### Exercise brief
List, from the lines below, each one with "every" in it.

##############################

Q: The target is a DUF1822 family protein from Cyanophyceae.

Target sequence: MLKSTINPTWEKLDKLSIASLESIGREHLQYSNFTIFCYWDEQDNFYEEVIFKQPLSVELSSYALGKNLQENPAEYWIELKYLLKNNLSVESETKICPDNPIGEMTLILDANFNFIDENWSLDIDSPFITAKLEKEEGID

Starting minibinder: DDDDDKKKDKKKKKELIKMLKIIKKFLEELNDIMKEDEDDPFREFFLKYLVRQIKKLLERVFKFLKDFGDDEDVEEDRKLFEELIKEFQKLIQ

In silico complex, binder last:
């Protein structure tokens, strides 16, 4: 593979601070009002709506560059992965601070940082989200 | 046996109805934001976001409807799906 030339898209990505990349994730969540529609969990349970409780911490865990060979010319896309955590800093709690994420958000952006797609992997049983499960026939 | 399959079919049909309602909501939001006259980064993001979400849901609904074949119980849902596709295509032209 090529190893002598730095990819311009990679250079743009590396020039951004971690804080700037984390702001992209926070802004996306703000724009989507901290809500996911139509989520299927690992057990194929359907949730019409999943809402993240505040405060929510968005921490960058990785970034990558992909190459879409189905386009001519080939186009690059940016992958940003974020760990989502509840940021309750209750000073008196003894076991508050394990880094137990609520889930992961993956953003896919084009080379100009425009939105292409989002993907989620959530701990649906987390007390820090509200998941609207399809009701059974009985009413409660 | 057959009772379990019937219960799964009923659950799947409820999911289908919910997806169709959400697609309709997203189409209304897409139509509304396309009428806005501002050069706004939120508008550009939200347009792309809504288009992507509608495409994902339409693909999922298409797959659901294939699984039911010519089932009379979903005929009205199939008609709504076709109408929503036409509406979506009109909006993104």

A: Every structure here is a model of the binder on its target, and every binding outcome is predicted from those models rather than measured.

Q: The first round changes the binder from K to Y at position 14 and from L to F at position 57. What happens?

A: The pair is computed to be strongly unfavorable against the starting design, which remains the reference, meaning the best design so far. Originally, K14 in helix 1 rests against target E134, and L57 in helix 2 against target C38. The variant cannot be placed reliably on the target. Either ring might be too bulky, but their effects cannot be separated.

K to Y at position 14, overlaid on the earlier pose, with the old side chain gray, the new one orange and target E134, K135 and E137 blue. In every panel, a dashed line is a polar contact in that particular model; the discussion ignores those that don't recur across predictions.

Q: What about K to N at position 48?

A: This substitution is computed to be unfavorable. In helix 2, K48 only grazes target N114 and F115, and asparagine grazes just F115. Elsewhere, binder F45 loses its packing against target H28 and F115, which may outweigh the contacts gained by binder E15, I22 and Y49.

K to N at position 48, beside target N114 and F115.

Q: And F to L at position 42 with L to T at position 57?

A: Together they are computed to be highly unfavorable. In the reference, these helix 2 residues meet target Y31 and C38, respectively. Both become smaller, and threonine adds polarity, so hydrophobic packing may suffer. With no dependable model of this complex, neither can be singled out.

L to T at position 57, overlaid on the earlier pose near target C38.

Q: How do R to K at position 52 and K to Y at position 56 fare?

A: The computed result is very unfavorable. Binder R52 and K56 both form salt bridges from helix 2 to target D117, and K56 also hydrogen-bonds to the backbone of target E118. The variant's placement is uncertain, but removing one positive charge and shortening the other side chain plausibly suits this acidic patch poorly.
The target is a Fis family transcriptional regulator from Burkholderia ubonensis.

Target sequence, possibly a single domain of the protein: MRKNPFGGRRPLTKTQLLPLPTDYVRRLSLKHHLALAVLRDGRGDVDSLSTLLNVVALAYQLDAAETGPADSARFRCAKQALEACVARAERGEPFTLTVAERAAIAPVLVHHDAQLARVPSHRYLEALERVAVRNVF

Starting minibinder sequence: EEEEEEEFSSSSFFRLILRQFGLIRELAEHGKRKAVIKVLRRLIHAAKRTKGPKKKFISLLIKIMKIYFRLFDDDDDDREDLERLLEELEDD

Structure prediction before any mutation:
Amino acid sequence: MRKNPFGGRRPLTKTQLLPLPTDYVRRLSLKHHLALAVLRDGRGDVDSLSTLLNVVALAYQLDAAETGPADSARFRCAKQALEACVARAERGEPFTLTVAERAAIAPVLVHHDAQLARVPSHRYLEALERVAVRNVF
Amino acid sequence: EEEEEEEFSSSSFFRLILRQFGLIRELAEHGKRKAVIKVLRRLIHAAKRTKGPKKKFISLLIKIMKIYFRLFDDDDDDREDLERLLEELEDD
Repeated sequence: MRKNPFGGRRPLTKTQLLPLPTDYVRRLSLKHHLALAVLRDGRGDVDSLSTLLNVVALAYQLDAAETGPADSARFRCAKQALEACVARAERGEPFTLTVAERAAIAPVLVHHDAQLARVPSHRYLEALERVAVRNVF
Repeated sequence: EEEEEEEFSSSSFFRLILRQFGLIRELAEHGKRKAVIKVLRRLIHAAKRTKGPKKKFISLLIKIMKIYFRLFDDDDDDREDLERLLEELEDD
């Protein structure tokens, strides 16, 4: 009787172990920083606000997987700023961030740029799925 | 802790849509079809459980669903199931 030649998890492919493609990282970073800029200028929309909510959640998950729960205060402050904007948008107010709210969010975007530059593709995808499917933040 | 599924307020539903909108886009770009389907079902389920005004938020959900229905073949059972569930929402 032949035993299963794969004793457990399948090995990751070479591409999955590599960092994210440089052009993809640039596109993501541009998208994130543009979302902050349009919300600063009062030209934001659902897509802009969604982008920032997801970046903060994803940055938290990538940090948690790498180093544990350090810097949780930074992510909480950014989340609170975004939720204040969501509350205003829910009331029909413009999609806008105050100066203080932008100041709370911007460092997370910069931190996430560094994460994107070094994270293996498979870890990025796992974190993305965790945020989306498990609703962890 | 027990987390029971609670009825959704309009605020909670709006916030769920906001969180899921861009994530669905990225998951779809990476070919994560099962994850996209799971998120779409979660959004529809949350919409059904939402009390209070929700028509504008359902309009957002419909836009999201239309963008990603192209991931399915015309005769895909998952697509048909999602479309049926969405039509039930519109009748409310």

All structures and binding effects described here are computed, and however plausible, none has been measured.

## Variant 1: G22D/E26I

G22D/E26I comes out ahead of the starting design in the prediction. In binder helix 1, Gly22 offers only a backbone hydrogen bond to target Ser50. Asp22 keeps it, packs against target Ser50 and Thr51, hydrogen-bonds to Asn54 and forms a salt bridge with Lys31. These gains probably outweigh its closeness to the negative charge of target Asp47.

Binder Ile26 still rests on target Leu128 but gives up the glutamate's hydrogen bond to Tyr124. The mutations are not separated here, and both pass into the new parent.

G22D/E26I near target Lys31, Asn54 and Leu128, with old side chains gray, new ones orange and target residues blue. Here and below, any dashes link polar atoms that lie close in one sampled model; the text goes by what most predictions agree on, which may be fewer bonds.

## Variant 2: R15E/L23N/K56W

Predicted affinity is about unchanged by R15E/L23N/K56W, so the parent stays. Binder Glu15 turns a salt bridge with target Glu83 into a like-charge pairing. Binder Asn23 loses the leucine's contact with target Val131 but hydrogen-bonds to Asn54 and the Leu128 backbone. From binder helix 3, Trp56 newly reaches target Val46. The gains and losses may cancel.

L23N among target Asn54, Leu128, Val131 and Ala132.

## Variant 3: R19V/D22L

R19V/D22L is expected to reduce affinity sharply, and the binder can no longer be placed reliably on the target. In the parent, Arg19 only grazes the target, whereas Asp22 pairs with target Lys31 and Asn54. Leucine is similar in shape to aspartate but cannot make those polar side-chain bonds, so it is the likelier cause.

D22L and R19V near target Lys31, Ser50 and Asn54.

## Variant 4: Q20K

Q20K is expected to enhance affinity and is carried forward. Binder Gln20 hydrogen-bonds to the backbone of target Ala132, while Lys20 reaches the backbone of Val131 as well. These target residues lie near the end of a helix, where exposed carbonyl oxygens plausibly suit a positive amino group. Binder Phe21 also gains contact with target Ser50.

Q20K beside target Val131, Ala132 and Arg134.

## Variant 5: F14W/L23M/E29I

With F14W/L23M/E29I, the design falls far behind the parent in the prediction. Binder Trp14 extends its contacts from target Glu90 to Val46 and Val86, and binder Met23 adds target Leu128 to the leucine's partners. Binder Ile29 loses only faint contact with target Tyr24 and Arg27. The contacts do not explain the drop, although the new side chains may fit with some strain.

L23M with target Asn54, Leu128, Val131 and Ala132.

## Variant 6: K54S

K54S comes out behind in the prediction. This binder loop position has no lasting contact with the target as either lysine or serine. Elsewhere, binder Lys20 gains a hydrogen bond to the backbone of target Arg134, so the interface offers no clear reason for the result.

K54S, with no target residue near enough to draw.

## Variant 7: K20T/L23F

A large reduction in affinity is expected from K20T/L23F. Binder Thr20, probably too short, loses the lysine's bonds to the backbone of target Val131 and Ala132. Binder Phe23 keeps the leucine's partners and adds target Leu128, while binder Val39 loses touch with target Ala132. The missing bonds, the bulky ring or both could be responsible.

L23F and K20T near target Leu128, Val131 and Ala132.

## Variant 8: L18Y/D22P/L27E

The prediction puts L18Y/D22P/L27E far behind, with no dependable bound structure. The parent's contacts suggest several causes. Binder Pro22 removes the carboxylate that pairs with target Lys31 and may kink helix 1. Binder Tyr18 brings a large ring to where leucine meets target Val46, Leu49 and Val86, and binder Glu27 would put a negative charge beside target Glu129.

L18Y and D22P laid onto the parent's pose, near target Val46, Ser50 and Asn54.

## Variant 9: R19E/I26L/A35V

##############################

### Task response
A: Every structure here is a model of the binder on its target, and every binding outcome is predicted from those models rather than measured.
K to Y at position 14, overlaid on the earlier pose, with the old side chain gray, the new one orange and target E134, K135 and E137 blue. In every panel, a dashed line is a polar contact in that particular model; the discussion ignores those that don't recur across predictions.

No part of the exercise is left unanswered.